Chris Hemsworth in In The Heart of the Sea

December 14, 2015 16:22:11 Posted at December 14, 2015 16:22:11
Sarah Posted by Sarah
Andrew Toth /Jim Spellman /Taylor Hill /Getty Images

In the Heart of the Sea is an adaptation of a book by the same name, which recounts the sinking of the whaleship Essex in 1820, the story that loosely inspired Herman Melville to write Moby Dick. The book is really excellent, but the movie is dead boring, and it was accordingly keelhauled at the box office. This movie ought to have been made by Werner Herzog, and most certainly not by Ron Howard, who, while technically precise as a director, is simply not interested in the kind of mucky morality and literal blood and guts that inevitably comes up in survival tales. Here’s a bunch of bonkers stuff that actually happened with the Essex, and how the movie f*cks up one of the best maritime disaster stories in American history.

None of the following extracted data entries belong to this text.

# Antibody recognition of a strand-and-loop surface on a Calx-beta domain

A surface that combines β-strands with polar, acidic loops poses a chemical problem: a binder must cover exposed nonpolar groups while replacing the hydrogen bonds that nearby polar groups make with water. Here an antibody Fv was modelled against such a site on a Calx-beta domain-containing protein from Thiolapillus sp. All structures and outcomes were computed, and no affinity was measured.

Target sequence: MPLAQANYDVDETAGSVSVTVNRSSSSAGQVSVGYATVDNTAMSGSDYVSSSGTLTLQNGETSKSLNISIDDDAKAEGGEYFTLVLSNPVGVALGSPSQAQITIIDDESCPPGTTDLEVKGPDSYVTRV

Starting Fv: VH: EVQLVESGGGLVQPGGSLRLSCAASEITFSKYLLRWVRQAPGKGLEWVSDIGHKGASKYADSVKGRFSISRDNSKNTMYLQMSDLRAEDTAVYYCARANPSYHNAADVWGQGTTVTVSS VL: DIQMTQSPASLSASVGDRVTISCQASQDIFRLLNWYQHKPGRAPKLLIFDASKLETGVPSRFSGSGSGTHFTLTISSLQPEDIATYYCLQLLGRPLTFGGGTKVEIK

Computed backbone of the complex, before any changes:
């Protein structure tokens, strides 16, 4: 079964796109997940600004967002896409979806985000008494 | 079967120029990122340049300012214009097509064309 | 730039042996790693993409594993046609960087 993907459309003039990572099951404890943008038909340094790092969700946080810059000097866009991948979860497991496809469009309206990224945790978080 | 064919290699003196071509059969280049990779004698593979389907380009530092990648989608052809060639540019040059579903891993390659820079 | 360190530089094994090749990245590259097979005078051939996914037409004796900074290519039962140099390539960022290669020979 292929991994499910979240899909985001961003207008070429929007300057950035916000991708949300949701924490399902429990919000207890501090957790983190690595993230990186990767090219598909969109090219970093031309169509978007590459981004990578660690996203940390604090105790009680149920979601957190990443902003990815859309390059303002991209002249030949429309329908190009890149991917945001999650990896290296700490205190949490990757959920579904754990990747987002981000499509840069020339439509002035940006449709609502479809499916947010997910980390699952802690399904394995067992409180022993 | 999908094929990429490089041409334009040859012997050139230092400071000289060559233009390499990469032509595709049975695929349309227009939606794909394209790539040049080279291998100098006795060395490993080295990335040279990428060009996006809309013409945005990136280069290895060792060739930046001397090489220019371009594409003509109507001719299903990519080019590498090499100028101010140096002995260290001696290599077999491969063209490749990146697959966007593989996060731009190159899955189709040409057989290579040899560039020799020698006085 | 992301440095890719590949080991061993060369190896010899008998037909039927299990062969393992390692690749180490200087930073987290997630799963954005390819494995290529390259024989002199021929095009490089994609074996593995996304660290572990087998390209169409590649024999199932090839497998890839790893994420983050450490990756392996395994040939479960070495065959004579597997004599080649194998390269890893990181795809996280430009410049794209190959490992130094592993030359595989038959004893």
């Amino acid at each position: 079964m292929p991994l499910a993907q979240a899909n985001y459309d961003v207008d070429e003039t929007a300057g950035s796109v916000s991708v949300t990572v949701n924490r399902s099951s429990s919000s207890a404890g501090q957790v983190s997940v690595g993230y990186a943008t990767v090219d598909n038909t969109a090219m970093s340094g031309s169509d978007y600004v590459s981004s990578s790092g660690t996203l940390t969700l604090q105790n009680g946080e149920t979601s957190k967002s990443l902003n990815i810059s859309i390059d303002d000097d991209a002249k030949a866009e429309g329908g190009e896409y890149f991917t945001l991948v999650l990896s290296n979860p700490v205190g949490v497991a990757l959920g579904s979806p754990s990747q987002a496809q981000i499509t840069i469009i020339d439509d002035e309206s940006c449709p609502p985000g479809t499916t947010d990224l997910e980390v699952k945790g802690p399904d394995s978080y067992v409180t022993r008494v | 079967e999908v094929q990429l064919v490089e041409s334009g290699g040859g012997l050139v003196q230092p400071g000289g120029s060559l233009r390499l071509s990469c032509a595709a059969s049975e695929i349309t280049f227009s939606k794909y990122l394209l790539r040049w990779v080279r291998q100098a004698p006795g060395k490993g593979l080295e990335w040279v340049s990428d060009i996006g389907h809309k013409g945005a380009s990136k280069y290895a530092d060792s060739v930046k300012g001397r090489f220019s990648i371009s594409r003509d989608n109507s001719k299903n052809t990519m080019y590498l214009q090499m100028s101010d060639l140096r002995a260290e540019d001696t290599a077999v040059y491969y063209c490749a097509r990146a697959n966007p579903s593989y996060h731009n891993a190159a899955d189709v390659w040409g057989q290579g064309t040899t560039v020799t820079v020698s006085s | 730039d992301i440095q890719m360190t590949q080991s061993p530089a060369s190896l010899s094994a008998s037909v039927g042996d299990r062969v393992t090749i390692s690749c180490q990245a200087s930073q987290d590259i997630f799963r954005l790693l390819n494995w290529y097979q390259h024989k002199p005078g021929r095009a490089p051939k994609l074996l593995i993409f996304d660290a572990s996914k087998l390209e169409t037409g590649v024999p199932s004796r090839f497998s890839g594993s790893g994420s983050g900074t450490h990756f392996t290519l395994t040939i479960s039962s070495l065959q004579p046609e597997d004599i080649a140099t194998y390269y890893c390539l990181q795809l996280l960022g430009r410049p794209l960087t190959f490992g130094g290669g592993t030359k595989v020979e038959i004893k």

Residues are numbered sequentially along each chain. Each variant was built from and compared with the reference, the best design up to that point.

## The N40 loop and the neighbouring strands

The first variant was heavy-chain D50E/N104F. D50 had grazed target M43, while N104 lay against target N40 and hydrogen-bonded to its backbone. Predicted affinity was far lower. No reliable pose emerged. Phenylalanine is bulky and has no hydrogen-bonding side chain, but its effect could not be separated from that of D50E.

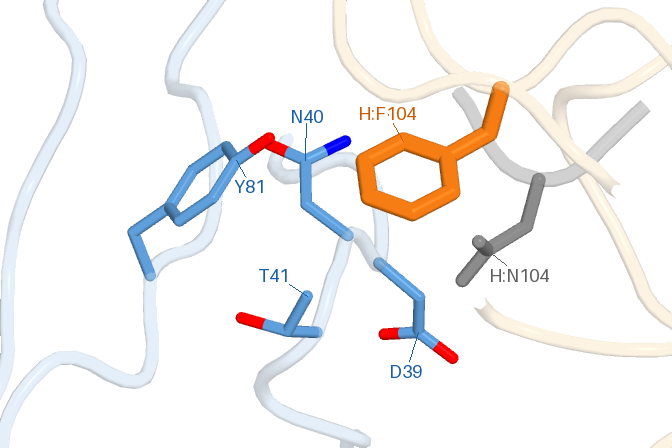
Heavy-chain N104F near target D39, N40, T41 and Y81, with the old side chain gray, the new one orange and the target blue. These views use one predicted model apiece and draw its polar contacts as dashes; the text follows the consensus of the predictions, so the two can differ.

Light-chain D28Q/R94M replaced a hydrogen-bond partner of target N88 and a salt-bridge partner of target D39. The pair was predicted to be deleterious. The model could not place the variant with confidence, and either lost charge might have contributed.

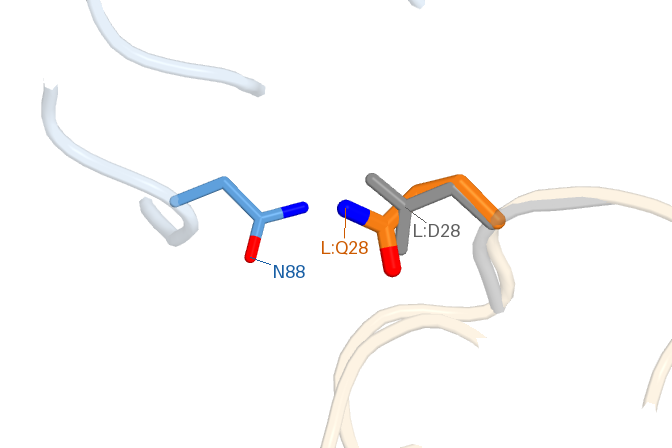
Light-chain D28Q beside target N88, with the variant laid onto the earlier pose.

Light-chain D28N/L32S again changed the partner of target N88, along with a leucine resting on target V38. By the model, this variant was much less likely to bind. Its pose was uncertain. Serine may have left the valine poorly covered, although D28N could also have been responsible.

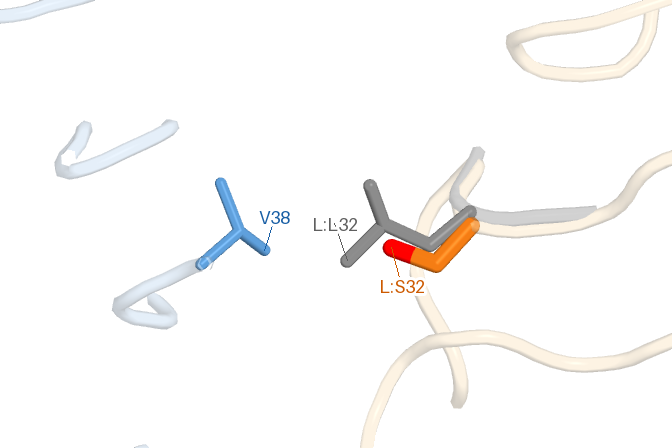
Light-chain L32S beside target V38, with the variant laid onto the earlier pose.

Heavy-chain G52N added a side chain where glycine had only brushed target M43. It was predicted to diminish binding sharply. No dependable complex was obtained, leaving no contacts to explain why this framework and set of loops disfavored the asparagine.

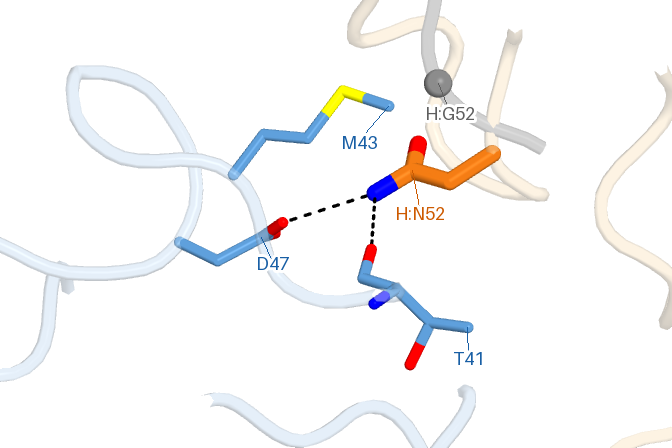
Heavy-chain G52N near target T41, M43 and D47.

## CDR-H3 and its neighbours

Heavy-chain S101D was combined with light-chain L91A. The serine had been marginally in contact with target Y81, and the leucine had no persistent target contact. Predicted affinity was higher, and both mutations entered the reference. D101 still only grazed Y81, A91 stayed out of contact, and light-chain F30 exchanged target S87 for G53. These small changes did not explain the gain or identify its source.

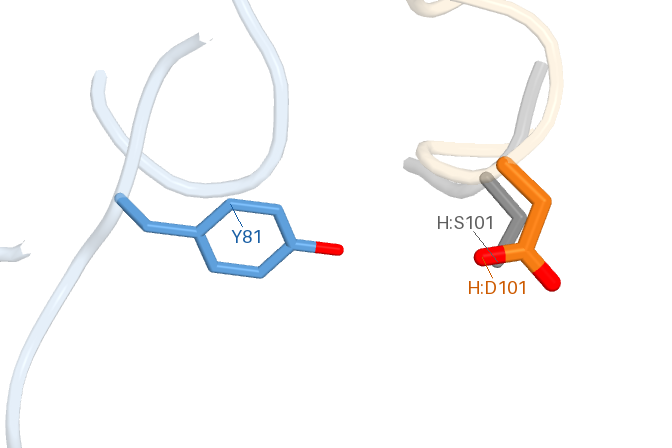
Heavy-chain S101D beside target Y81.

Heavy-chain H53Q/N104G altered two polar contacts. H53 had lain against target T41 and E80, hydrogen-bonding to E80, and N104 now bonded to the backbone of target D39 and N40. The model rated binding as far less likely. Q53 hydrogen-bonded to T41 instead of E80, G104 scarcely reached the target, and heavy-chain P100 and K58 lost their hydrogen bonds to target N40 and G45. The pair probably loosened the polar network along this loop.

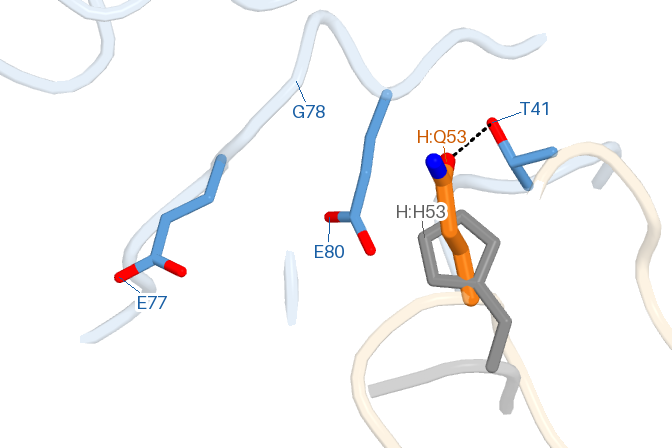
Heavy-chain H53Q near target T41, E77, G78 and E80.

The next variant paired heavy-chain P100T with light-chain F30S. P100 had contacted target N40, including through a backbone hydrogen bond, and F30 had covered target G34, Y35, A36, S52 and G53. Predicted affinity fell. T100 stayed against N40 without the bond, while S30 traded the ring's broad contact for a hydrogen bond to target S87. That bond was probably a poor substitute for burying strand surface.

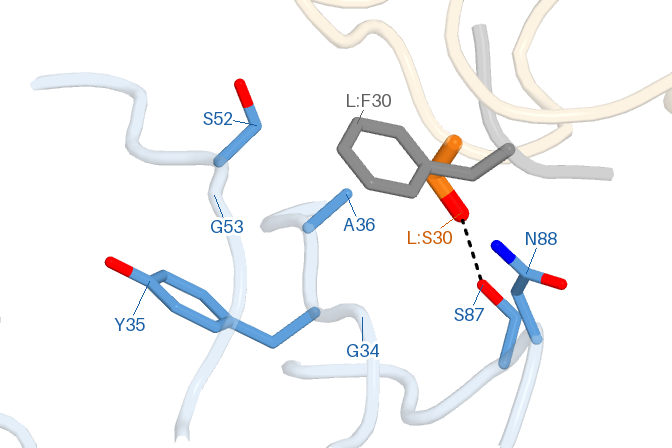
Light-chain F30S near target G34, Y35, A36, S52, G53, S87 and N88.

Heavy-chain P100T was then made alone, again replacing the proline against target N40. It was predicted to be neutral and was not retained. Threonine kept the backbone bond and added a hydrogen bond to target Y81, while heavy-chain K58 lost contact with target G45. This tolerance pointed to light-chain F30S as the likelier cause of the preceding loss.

The Essex was two days into a two-and-a-half-year voyage when a squall nearly sank the ship. It was the first of many bad breaks, and even before their ill-fated trip into the South Pacific, the crew was superstitious and paranoid—one guy deserted in Ecuador. The storm makes it into the movie but all the superstition and self-feeding fear of the crew is lost in a classist pissing match between Captain George Pollard (Benjamin Walker), and first mate Owen Chase (Chris Hemsworth). Who gives a sh*t about class warfare when people are eating one another? NO ONE—which is pretty much who saw In the Heart of the Sea

At one point the crew moored at Floreana Island in the Galapagos to resupply. One dickhead crew member set a fire as a joke and ended up burning down the whole island, which caused the extinction of a species of tortoise. This entire incident is left out, presumably because it does not fit into the story of Heroic Man vs. Nature Howard is trying to tell. Too bad—that would have been a much more interesting scene than the dumb framing device Howard keeps cutting back to, of an old Essex survivor (Brendan Gleeson) telling the story to Herman Melville (Ben Whishaw).

Of the actual whale attack, the movie is mostly accurate but for one crucial detail. In the movie Chase harpoons the whale after its first strike to the ship, which results in the whale breaking the ship’s mast and causing the final destruction of the Essex. In reality, Chase was not a Grade-A dumbass and he recognized that harpooning the whale might enrage it further, so he left it the f*ck alone. It ended up ramming the ship again anyway, because Nature Justice is unrelenting, but Howard, for some bizarre reason, tried to remake the story of the Essex into a story of greed and hubris, and not just an example of Nature’s inherent inhospitality toward Man.

After the Essex sank, the survivors were stranded for months at sea. In a moment of sterling irony, Chase persuaded the others, against Pollard’s wishes, to not sail for the Marquesas, their nearest hope of rescue, because the natives there might be cannibals. And then, in order to survive, Chase and the others inevitably resorted to cannibalism. But Howard omits Chase’s bout of (racist) superstition altogether, robbing the story of its irony. He also left out the part about the guys who wouldn’t relinquish the bones of their friends, which they’d been gnawing on, to the people who rescued them.

At the end of the movie, Chase is said to have gone on to a career as a merchant captain, but really he kept whaling for twenty years. He was plagued by headaches and night terrors for the rest of his life, and started hoarding food in the attic of his house. He was eventually institutionalized. But sure, happy ending, nice and pat. No life-long trauma to be seen.

The story of the Essex is one of the most brutal survivalist tales in recorded history, but Howard doesn’t seem all that interested in it as a survivalist tale. He wants to make it a metaphor for something else, but that story already exists and it’s called Moby Dick. The Revenant is a self-important windbag movie, but at least Alejandro Gonzalez Iñárritu is dedicated to portraying the harsh reality of surviving on the frontier. There’s nothing harsh or even really dirty about In the Heart of the Sea, because Howard seems loathe to actually get his hands dirty with the story. It’s too bad—in the right, Herzogian hands, this could have been one of the great Man vs. Nature epics in cinema. Instead it’s a boring, lame Moby Dick spin-off.